Similarly, as travel to Bangladesh was restricted due to the political unrest there, it was necessary to bring the sex workers to another country. This turned out to be Sri Lanka, where the photographer found the ocean as the common element for the two countries. She photographs the Bangladesh sex workers against the backdrop of the sea and gets some of my favourite images that form the end pictures of the book. Farida Parvin, an elderly lady, seems at ease looking into the camera perched delicately on the shore rocks, as the mighty ocean spreads behind her and a thin layer of black cloud cuts the frame horizontally. Our attention is drawn to the flower tucked in Farida’s henna-coloured hair that matches the colour of her saree. In the interview with Gadihoke, Khemka tells us that the flower was the subject’s last-minute choice. The last picture is of Shahnoor Khanum who, stands confidently with both her arms on her hips atop a small fishing boat parked on the dry shore right at the edge of the sea. The setting sun behind her creates a strong amber hue. Interestingly, the photographer gives this photo the look as if it has been done in artificial light inside a photo studio!
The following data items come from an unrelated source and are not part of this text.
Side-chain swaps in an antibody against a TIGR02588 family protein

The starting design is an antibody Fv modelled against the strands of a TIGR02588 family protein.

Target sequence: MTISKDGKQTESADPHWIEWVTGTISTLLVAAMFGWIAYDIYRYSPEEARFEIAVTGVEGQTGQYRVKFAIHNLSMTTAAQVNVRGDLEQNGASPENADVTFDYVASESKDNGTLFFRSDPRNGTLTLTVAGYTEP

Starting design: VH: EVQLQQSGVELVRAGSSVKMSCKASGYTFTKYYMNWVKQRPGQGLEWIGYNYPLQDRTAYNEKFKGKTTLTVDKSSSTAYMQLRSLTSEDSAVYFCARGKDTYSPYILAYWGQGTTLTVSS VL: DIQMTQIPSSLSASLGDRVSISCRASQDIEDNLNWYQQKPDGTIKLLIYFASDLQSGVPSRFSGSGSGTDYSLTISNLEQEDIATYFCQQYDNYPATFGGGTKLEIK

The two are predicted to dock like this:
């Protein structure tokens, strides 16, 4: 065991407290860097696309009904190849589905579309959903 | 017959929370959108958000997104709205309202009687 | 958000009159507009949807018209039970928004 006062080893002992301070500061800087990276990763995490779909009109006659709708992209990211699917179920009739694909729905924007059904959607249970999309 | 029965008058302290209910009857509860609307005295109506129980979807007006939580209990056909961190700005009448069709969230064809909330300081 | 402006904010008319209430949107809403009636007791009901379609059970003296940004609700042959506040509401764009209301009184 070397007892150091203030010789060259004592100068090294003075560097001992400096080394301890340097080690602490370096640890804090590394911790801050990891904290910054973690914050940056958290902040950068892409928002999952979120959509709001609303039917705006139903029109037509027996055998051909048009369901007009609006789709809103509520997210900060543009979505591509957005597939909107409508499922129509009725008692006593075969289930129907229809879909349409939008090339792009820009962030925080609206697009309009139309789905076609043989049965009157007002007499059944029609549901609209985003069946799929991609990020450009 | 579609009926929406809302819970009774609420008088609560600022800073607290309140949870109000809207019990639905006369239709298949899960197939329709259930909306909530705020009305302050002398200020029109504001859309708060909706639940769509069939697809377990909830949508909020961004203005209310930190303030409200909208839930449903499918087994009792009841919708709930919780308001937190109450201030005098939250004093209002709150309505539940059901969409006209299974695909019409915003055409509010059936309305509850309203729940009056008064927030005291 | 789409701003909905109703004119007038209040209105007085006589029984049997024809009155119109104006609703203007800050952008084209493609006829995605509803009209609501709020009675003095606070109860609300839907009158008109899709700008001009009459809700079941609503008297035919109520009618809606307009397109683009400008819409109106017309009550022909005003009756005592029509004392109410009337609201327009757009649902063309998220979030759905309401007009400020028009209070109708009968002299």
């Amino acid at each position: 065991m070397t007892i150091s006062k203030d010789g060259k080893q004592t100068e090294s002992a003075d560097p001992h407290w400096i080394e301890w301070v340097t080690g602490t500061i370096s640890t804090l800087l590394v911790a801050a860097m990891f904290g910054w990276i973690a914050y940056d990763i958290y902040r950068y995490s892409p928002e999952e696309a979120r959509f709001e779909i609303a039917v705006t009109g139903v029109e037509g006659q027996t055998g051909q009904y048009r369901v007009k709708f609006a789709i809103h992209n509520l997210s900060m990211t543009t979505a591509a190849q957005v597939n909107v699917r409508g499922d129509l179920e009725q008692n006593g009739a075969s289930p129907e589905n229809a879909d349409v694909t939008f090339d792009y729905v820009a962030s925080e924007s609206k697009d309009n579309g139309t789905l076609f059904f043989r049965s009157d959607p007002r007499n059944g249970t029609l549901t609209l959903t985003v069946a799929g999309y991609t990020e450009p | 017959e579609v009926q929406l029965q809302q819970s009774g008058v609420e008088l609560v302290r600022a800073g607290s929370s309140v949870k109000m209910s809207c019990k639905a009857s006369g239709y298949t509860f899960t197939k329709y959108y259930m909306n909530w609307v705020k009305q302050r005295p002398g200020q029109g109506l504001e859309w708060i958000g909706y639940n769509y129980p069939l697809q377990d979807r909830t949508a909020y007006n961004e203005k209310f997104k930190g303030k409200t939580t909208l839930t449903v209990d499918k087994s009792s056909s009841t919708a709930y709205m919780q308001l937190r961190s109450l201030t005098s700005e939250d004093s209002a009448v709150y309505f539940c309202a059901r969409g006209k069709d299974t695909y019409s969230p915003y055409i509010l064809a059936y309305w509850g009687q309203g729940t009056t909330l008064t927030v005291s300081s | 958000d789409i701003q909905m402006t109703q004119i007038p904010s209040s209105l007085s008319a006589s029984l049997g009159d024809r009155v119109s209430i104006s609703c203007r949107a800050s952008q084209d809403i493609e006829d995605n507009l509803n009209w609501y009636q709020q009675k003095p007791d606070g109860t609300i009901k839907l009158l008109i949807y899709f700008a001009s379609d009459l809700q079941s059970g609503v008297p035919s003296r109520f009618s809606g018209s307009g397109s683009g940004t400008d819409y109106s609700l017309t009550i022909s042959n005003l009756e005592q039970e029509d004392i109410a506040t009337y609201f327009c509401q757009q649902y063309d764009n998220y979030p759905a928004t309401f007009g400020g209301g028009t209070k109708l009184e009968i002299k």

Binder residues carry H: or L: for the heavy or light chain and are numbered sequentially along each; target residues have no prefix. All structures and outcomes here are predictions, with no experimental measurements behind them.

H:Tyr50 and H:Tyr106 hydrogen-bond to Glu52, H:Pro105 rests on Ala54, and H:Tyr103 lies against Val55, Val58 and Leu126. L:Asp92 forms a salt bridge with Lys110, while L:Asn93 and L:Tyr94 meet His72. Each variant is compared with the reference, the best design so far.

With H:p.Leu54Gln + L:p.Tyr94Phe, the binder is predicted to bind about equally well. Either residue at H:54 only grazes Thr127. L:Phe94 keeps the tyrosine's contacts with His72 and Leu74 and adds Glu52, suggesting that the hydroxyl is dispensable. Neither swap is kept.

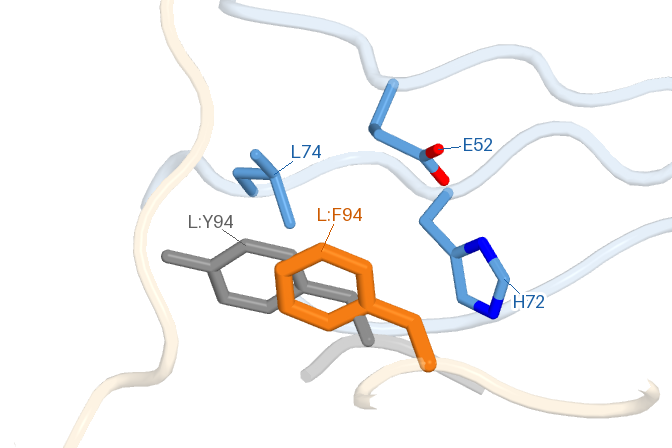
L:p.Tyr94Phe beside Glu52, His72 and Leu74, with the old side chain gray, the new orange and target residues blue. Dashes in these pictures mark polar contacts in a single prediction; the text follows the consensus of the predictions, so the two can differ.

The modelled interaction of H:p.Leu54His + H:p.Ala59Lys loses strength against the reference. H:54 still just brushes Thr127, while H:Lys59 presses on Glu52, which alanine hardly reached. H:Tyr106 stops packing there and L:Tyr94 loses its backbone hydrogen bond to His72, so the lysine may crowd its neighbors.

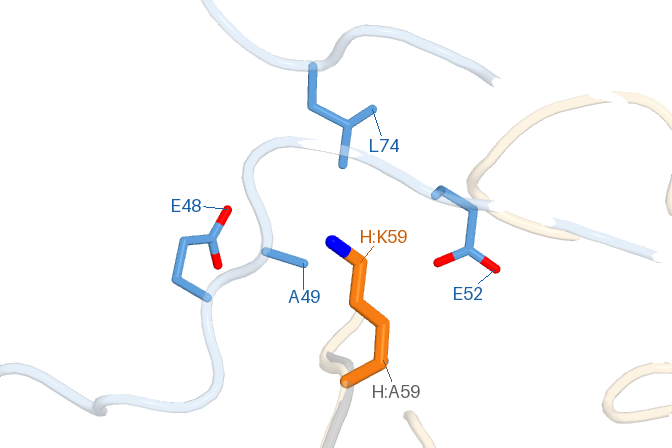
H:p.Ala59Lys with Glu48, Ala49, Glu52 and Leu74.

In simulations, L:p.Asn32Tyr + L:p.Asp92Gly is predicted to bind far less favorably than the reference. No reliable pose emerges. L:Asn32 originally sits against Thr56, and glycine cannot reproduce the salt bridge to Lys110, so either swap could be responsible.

The photographer’s technical prowess with the medium is evident along with an aesthetic continuity where she controls the intensity and colour saturation of each image. Mostly horizonal frames in a 3:4 ratio look attractive in the large coffee table book format which is square shaped and hard bound; a green jacket with its title embossed elegantly. A few vertical frames leave some pages looking empty and bare. Credit is given to the protagonist of each image at the end pages of the book by placing thumbnails of the pictures with their respective names. This emphasizes the erosion of taboo from a profession that is still associated with being anonymous in most parts of the world. The book is a major effort at providing agency to the people for whom sex work is a means of livelihood by choice. Yet while looking, one plays a guessing game in figuring the country to which the subject belongs, or the locale of a frame which is best decoded by certain visual markers that give us its clue.
But then, after all, the book is about liquid borders and the identities remaining fluid.
Sohail Akbar is Associate Professor, Photography, AJK Mass Communication Research Center, Jamia Millia Islamia, New Delhi.